======== Records shown ========

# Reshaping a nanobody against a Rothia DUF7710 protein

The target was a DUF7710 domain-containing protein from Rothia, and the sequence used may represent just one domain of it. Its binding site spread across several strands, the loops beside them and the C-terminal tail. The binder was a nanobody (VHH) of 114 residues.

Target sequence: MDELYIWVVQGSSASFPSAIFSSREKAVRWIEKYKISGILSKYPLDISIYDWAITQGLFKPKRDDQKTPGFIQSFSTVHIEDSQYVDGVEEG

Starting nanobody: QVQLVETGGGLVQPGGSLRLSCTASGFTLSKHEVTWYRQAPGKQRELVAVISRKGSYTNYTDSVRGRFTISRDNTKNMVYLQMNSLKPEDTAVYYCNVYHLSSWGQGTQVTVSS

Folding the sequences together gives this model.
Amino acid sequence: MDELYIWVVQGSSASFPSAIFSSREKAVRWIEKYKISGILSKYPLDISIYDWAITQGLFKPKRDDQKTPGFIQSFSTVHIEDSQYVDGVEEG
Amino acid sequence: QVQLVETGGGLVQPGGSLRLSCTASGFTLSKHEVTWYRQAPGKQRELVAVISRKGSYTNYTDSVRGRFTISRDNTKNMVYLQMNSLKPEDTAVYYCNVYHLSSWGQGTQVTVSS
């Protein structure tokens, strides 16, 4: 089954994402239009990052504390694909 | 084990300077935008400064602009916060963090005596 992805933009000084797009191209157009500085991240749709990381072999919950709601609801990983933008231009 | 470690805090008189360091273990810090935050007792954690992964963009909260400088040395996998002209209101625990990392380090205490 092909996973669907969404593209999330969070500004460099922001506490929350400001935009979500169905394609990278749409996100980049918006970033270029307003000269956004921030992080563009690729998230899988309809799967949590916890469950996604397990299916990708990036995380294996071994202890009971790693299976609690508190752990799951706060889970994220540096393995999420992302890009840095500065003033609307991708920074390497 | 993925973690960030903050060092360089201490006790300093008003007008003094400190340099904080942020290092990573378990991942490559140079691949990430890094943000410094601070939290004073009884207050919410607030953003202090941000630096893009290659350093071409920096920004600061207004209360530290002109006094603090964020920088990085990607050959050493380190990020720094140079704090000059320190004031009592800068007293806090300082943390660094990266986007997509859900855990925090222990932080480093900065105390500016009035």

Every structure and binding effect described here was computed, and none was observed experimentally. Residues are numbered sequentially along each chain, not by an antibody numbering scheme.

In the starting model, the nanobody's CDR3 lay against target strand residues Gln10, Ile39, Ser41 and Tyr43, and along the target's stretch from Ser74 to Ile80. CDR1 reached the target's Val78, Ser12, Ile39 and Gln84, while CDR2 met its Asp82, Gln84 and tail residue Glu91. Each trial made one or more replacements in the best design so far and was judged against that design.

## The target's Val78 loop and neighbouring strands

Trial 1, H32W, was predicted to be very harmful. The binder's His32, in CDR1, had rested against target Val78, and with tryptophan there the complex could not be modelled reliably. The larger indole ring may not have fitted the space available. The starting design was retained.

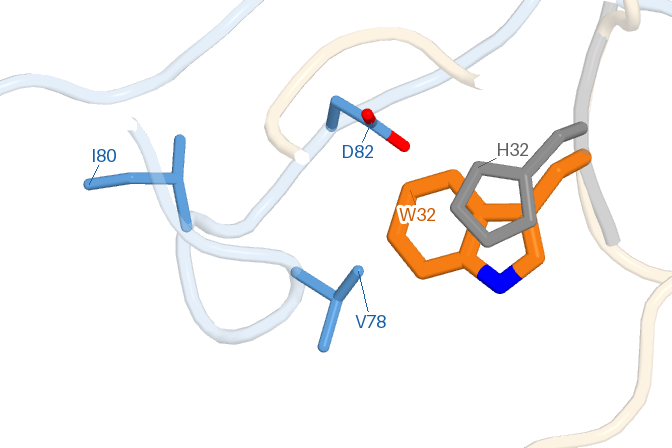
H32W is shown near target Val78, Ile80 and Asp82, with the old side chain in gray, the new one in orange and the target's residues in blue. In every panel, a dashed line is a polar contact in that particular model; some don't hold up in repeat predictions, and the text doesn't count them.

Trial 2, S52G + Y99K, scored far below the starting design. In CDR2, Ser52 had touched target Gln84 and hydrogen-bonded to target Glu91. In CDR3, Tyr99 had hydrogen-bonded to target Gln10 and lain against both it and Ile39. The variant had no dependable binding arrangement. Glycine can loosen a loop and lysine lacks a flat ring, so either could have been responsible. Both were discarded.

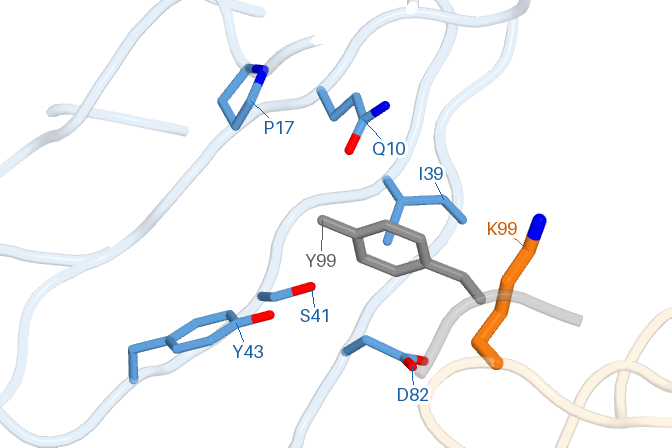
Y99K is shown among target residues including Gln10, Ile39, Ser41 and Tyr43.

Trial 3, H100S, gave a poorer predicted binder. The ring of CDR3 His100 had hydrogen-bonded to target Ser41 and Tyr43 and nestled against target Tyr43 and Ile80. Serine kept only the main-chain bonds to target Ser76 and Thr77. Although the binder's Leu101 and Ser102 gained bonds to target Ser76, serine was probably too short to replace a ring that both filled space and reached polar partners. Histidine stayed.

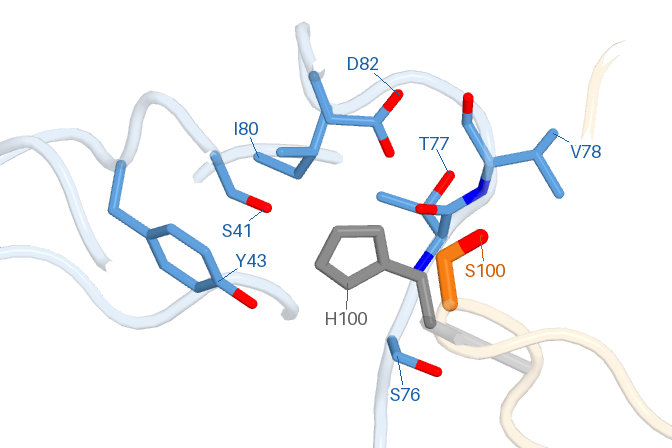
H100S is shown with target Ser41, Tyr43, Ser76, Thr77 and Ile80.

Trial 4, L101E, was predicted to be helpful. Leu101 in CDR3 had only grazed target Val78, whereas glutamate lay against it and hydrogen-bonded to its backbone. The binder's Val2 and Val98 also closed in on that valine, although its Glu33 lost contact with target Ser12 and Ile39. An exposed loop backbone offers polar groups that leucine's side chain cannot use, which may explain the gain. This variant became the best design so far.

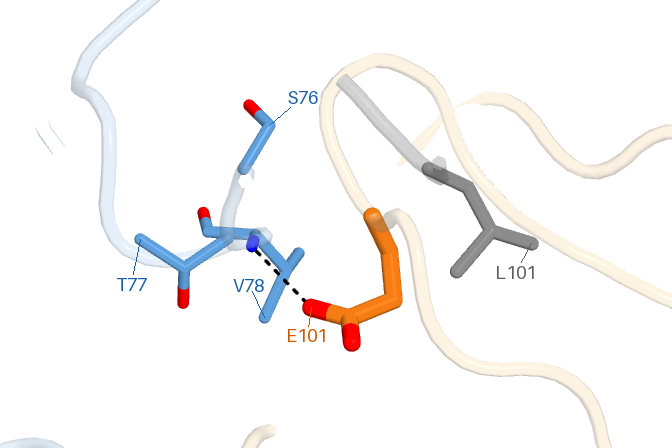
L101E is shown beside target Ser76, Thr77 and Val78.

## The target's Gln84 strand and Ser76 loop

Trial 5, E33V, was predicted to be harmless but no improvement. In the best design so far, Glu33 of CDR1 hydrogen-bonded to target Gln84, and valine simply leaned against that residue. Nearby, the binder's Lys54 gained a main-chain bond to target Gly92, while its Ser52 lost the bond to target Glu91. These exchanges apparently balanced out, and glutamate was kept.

========
======== Records shown ========

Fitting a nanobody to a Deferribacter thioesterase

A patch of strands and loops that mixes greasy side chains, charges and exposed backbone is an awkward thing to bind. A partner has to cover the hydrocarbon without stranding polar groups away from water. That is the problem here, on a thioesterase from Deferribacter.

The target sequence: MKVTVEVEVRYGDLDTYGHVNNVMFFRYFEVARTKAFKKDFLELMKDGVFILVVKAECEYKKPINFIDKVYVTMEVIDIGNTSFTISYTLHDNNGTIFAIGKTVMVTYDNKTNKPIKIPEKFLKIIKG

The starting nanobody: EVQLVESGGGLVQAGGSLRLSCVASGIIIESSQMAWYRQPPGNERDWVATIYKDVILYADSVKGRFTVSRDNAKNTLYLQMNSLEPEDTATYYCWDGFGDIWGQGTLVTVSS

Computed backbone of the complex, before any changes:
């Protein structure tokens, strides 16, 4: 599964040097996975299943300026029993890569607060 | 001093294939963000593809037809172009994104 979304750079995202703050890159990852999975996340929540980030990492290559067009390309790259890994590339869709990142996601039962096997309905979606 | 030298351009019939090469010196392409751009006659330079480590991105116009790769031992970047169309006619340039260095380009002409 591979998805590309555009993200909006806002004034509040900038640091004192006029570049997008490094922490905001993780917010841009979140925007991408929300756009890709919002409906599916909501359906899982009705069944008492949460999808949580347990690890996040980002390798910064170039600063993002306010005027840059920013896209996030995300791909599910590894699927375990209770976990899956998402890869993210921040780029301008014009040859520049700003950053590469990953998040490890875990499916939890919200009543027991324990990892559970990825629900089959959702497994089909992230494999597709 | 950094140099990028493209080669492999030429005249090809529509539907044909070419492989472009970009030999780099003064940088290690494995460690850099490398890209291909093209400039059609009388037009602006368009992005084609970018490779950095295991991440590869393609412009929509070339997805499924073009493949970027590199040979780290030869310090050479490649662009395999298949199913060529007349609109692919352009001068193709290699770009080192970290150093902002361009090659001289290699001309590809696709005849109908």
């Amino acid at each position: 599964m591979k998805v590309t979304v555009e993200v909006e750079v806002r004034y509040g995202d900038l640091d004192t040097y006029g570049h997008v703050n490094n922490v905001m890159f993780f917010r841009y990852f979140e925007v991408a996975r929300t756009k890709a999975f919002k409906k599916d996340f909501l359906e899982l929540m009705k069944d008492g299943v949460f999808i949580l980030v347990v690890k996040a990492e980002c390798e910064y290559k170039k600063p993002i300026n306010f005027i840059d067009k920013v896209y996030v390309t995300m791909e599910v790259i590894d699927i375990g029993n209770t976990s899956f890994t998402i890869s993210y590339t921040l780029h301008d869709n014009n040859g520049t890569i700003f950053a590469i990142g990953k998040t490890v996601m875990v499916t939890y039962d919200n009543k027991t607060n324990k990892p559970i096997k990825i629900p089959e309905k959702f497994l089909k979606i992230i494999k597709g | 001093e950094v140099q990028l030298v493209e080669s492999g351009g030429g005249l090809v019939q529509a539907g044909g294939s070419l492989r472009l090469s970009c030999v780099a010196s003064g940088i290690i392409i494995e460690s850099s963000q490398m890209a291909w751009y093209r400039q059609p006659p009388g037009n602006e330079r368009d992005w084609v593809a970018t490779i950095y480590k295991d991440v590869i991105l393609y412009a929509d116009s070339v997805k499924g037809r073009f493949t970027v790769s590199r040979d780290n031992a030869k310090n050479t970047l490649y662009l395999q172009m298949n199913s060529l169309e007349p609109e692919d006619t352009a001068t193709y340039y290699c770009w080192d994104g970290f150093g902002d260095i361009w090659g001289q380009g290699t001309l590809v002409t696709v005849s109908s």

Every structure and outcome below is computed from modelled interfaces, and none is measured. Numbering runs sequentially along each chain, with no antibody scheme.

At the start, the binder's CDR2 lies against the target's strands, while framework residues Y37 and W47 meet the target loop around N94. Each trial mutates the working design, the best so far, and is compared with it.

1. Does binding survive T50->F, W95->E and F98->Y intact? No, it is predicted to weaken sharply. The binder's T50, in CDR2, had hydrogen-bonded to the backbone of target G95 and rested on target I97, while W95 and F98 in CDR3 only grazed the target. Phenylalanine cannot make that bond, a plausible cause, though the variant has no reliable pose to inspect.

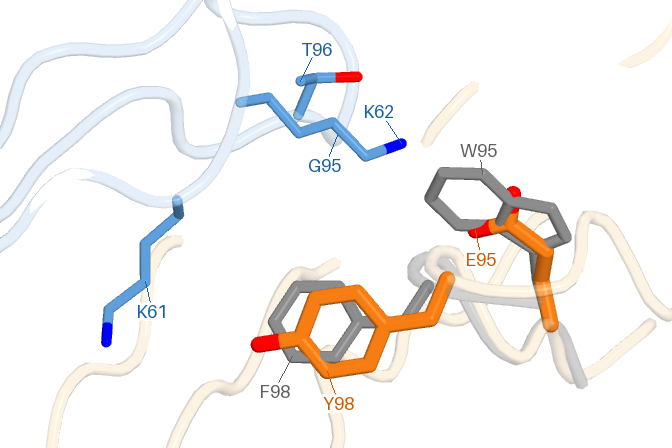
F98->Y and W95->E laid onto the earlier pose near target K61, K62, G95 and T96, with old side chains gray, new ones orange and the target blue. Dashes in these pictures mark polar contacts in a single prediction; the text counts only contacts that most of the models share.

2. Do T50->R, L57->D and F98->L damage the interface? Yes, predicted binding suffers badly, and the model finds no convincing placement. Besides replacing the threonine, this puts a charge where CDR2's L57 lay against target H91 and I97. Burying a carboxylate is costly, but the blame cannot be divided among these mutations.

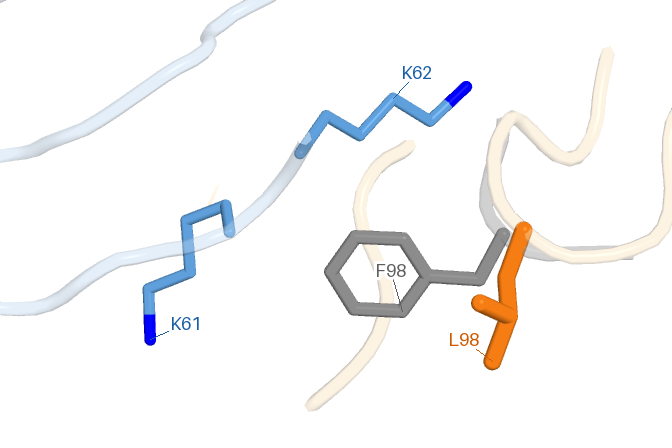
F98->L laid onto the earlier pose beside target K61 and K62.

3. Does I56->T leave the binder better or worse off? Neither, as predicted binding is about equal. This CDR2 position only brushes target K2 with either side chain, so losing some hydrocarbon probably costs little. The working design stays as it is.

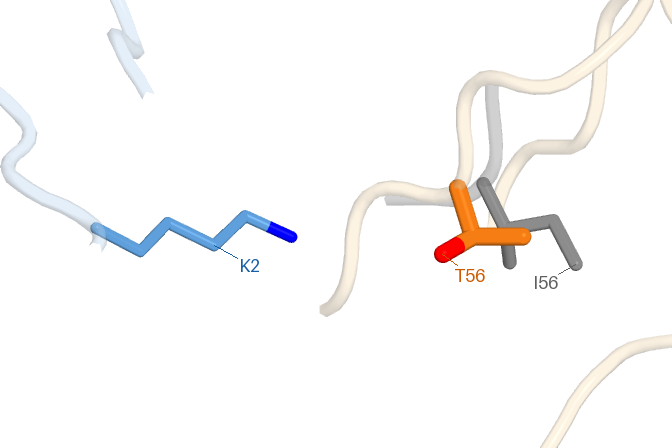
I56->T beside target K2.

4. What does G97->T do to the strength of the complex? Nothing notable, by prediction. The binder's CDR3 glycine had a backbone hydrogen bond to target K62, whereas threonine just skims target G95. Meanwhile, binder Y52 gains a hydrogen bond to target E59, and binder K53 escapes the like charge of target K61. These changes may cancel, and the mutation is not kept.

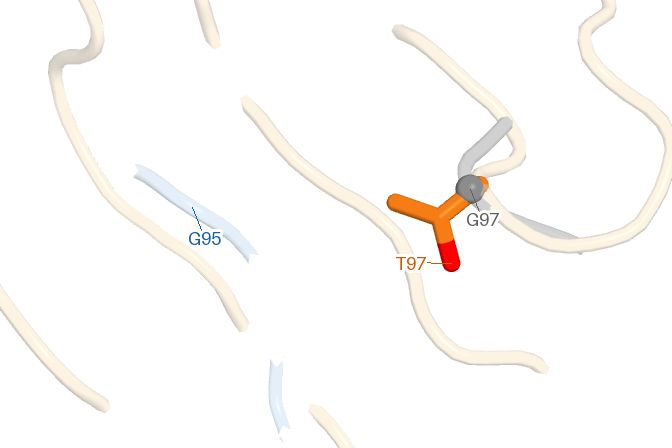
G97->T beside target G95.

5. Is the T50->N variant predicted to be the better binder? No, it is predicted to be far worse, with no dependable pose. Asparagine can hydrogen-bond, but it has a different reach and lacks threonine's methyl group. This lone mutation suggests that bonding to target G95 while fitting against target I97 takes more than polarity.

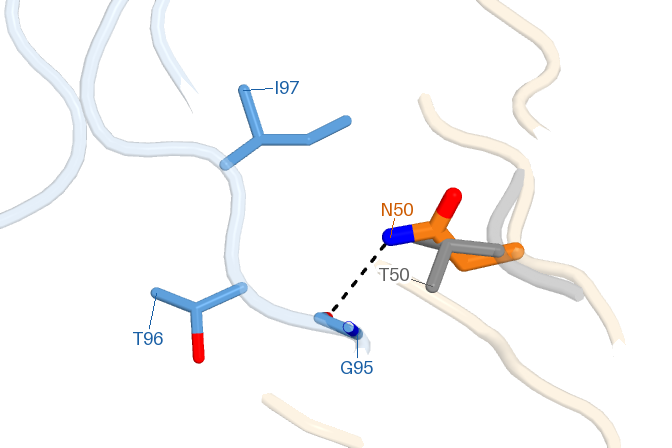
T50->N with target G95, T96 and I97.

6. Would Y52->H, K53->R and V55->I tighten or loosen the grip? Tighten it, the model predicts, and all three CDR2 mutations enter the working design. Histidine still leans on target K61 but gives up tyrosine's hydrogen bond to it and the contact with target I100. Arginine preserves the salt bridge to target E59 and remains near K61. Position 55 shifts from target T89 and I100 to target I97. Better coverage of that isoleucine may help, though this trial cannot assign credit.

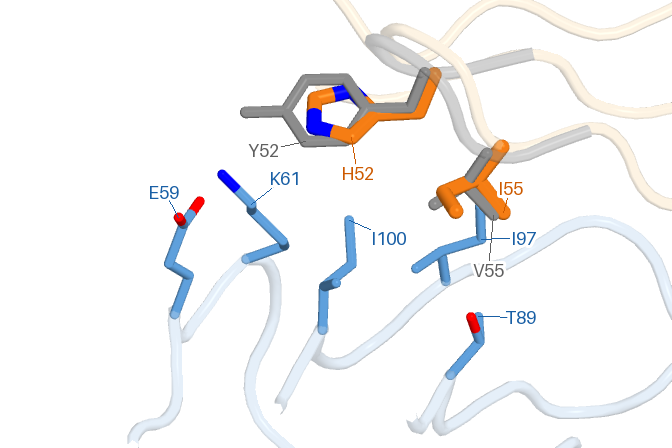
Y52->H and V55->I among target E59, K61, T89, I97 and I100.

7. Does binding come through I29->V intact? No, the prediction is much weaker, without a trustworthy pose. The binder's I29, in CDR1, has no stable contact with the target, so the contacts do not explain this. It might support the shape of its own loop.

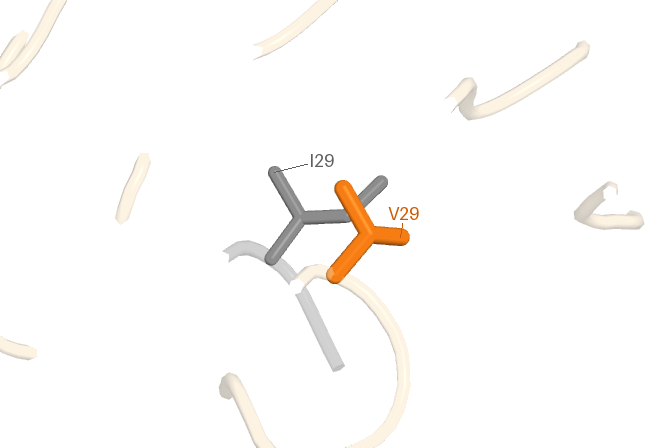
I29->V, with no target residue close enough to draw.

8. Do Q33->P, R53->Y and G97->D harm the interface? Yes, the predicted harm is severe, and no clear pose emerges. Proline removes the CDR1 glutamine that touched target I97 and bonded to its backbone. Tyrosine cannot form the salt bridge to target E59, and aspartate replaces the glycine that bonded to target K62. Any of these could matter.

========

**Instructions to follow**
Search the listing above for the string "lacks" and copy each line that has it.

**Output for this exercise**
Trial 2, S52G + Y99K, scored far below the starting design. In CDR2, Ser52 had touched target Gln84 and hydrogen-bonded to target Glu91. In CDR3, Tyr99 had hydrogen-bonded to target Gln10 and lain against both it and Ile39. The variant had no dependable binding arrangement. Glycine can loosen a loop and lysine lacks a flat ring, so either could have been responsible. Both were discarded.
5. Is the T50->N variant predicted to be the better binder? No, it is predicted to be far worse, with no dependable pose. Asparagine can hydrogen-bond, but it has a different reach and lacks threonine's methyl group. This lone mutation suggests that bonding to target G95 while fitting against target I97 takes more than polarity.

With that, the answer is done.